The data Block Start

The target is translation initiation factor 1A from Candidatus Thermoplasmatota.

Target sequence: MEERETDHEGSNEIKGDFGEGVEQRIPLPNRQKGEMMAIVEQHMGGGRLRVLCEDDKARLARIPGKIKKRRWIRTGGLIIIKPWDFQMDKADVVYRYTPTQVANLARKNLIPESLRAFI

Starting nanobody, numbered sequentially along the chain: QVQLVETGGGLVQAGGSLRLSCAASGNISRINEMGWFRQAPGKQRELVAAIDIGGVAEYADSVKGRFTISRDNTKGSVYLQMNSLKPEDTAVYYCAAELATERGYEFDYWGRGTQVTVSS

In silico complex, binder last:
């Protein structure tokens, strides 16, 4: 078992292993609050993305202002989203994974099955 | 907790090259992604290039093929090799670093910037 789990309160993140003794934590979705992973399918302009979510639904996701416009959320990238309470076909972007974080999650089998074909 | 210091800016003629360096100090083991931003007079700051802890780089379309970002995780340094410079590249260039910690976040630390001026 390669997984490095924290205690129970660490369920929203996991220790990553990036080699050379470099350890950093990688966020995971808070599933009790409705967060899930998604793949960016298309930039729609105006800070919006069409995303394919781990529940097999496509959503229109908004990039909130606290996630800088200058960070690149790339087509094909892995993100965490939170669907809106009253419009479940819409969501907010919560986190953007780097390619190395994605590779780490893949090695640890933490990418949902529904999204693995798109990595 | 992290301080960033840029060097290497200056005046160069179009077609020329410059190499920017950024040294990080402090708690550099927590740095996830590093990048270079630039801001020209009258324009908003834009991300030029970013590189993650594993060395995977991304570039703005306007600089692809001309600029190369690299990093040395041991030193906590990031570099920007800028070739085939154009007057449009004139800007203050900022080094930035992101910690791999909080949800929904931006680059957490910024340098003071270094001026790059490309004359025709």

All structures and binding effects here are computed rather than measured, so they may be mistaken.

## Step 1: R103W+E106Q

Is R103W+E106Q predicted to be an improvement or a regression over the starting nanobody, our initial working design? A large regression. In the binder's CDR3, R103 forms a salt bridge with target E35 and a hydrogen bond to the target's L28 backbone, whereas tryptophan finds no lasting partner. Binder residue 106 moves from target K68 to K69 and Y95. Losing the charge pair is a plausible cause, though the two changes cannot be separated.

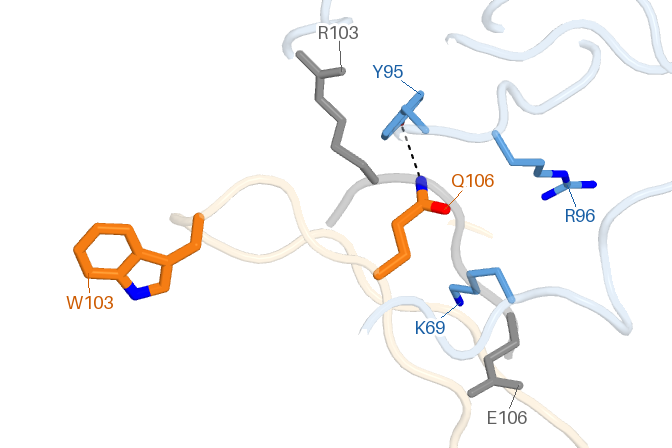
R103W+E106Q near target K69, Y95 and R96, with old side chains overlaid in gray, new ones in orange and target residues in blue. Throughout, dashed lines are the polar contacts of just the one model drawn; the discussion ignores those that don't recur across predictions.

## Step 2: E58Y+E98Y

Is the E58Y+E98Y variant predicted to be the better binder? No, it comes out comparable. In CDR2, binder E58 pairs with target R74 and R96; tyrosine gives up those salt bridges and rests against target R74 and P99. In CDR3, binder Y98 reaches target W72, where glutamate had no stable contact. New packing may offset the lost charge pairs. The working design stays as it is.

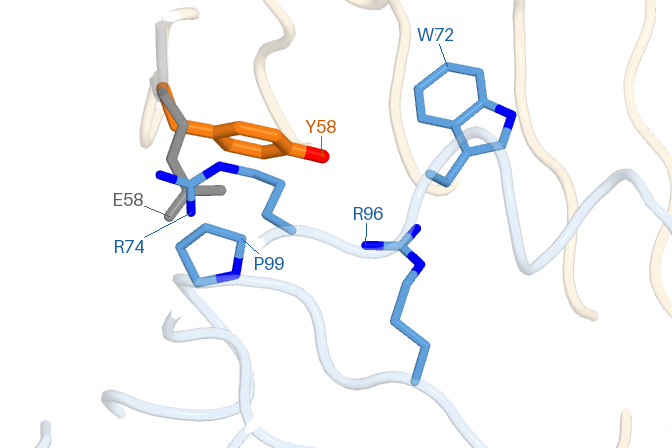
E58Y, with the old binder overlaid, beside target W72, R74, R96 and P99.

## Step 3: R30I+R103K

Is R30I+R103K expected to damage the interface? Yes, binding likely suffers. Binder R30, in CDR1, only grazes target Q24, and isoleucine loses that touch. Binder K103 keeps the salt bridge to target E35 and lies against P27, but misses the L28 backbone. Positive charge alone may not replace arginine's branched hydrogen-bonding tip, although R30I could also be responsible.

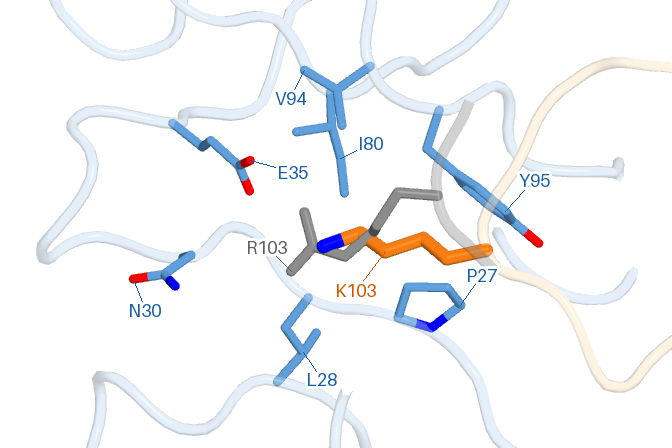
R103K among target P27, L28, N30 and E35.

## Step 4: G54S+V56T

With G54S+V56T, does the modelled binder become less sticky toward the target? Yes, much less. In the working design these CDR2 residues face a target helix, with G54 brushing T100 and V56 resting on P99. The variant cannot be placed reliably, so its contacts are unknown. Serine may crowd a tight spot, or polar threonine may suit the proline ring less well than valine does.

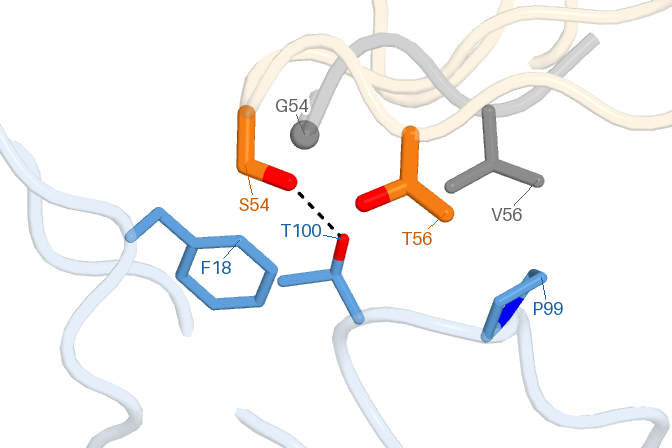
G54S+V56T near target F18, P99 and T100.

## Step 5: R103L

The data Block End

◆ The problem ◆
Retype everything in the entries above exactly. The pictures are to be omitted.

◆ Response to the task ◆
The target is translation initiation factor 1A from Candidatus Thermoplasmatota.

Target sequence: MEERETDHEGSNEIKGDFGEGVEQRIPLPNRQKGEMMAIVEQHMGGGRLRVLCEDDKARLARIPGKIKKRRWIRTGGLIIIKPWDFQMDKADVVYRYTPTQVANLARKNLIPESLRAFI

Starting nanobody, numbered sequentially along the chain: QVQLVETGGGLVQAGGSLRLSCAASGNISRINEMGWFRQAPGKQRELVAAIDIGGVAEYADSVKGRFTISRDNTKGSVYLQMNSLKPEDTAVYYCAAELATERGYEFDYWGRGTQVTVSS

In silico complex, binder last:
């Protein structure tokens, strides 16, 4: 078992292993609050993305202002989203994974099955 | 907790090259992604290039093929090799670093910037 789990309160993140003794934590979705992973399918302009979510639904996701416009959320990238309470076909972007974080999650089998074909 | 210091800016003629360096100090083991931003007079700051802890780089379309970002995780340094410079590249260039910690976040630390001026 390669997984490095924290205690129970660490369920929203996991220790990553990036080699050379470099350890950093990688966020995971808070599933009790409705967060899930998604793949960016298309930039729609105006800070919006069409995303394919781990529940097999496509959503229109908004990039909130606290996630800088200058960070690149790339087509094909892995993100965490939170669907809106009253419009479940819409969501907010919560986190953007780097390619190395994605590779780490893949090695640890933490990418949902529904999204693995798109990595 | 992290301080960033840029060097290497200056005046160069179009077609020329410059190499920017950024040294990080402090708690550099927590740095996830590093990048270079630039801001020209009258324009908003834009991300030029970013590189993650594993060395995977991304570039703005306007600089692809001309600029190369690299990093040395041991030193906590990031570099920007800028070739085939154009007057449009004139800007203050900022080094930035992101910690791999909080949800929904931006680059957490910024340098003071270094001026790059490309004359025709």

All structures and binding effects here are computed rather than measured, so they may be mistaken.

## Step 1: R103W+E106Q

Is R103W+E106Q predicted to be an improvement or a regression over the starting nanobody, our initial working design? A large regression. In the binder's CDR3, R103 forms a salt bridge with target E35 and a hydrogen bond to the target's L28 backbone, whereas tryptophan finds no lasting partner. Binder residue 106 moves from target K68 to K69 and Y95. Losing the charge pair is a plausible cause, though the two changes cannot be separated.

R103W+E106Q near target K69, Y95 and R96, with old side chains overlaid in gray, new ones in orange and target residues in blue. Throughout, dashed lines are the polar contacts of just the one model drawn; the discussion ignores those that don't recur across predictions.

## Step 2: E58Y+E98Y

Is the E58Y+E98Y variant predicted to be the better binder? No, it comes out comparable. In CDR2, binder E58 pairs with target R74 and R96; tyrosine gives up those salt bridges and rests against target R74 and P99. In CDR3, binder Y98 reaches target W72, where glutamate had no stable contact. New packing may offset the lost charge pairs. The working design stays as it is.

E58Y, with the old binder overlaid, beside target W72, R74, R96 and P99.

## Step 3: R30I+R103K

Is R30I+R103K expected to damage the interface? Yes, binding likely suffers. Binder R30, in CDR1, only grazes target Q24, and isoleucine loses that touch. Binder K103 keeps the salt bridge to target E35 and lies against P27, but misses the L28 backbone. Positive charge alone may not replace arginine's branched hydrogen-bonding tip, although R30I could also be responsible.

R103K among target P27, L28, N30 and E35.

## Step 4: G54S+V56T

With G54S+V56T, does the modelled binder become less sticky toward the target? Yes, much less. In the working design these CDR2 residues face a target helix, with G54 brushing T100 and V56 resting on P99. The variant cannot be placed reliably, so its contacts are unknown. Serine may crowd a tight spot, or polar threonine may suit the proline ring less well than valine does.

G54S+V56T near target F18, P99 and T100.

## Step 5: R103L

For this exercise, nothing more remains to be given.